**Description of the task:** Your answer must contain each line of the listing in which "nonpolar" appears, copied in full.

____________________

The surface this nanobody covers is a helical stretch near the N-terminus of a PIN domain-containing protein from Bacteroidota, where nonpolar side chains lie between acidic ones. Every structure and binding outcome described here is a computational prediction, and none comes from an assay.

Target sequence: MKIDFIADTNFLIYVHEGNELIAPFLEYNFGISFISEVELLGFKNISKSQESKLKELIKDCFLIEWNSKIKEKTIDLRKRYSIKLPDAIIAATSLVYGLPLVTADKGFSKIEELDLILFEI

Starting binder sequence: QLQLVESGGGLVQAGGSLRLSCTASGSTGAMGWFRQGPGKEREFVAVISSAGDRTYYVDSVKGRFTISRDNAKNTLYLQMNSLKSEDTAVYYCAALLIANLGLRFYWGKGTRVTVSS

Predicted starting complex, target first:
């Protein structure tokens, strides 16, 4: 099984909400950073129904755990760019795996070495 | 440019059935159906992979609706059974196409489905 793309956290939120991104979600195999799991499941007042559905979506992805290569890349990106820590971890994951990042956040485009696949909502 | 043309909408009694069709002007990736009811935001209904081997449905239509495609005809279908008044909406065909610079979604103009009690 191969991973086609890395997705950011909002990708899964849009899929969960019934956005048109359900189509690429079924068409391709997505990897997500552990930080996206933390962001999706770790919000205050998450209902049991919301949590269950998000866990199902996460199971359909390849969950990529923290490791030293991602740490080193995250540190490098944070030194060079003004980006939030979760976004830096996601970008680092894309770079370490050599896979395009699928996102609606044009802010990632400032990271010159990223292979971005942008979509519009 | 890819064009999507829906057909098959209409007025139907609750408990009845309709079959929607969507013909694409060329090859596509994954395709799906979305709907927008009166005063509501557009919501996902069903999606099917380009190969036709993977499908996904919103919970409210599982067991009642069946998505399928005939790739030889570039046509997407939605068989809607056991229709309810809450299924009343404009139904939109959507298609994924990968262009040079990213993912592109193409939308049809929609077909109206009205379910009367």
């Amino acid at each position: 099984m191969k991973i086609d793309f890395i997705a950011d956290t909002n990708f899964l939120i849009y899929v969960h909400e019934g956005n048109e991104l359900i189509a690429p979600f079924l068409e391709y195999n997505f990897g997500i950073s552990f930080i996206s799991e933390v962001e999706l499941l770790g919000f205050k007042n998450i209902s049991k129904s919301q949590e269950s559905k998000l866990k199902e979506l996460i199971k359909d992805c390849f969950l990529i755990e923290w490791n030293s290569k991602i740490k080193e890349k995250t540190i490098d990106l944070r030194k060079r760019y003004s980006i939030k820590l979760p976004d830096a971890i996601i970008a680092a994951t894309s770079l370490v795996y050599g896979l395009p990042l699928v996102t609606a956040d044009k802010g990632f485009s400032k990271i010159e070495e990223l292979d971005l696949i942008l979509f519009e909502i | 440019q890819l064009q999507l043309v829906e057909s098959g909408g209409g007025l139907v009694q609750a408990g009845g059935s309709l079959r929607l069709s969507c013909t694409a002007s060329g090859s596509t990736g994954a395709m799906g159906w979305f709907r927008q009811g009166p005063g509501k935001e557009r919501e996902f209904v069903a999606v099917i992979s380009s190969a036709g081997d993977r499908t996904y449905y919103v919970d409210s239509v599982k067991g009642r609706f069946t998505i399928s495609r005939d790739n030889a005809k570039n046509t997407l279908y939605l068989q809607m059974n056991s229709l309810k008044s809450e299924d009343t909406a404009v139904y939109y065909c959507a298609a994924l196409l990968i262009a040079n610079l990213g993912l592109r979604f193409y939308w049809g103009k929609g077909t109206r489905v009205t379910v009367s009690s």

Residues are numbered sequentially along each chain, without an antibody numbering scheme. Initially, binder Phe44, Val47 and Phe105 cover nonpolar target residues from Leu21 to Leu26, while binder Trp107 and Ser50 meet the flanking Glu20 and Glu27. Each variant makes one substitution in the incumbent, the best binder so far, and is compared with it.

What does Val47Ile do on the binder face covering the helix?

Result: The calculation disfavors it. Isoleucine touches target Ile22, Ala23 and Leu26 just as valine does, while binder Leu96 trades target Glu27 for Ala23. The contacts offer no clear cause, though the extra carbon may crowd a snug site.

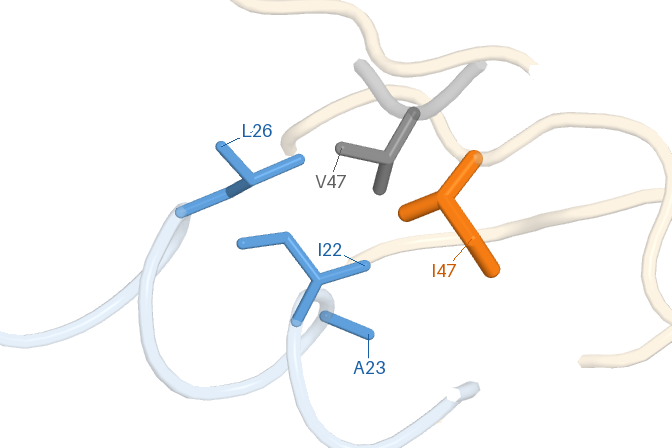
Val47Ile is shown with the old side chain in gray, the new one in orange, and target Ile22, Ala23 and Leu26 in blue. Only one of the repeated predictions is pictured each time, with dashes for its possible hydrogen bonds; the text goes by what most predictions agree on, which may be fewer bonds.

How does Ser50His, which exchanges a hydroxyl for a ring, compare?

____________________

**Solution to this task:**
The surface this nanobody covers is a helical stretch near the N-terminus of a PIN domain-containing protein from Bacteroidota, where nonpolar side chains lie between acidic ones. Every structure and binding outcome described here is a computational prediction, and none comes from an assay.
Residues are numbered sequentially along each chain, without an antibody numbering scheme. Initially, binder Phe44, Val47 and Phe105 cover nonpolar target residues from Leu21 to Leu26, while binder Trp107 and Ser50 meet the flanking Glu20 and Glu27. Each variant makes one substitution in the incumbent, the best binder so far, and is compared with it.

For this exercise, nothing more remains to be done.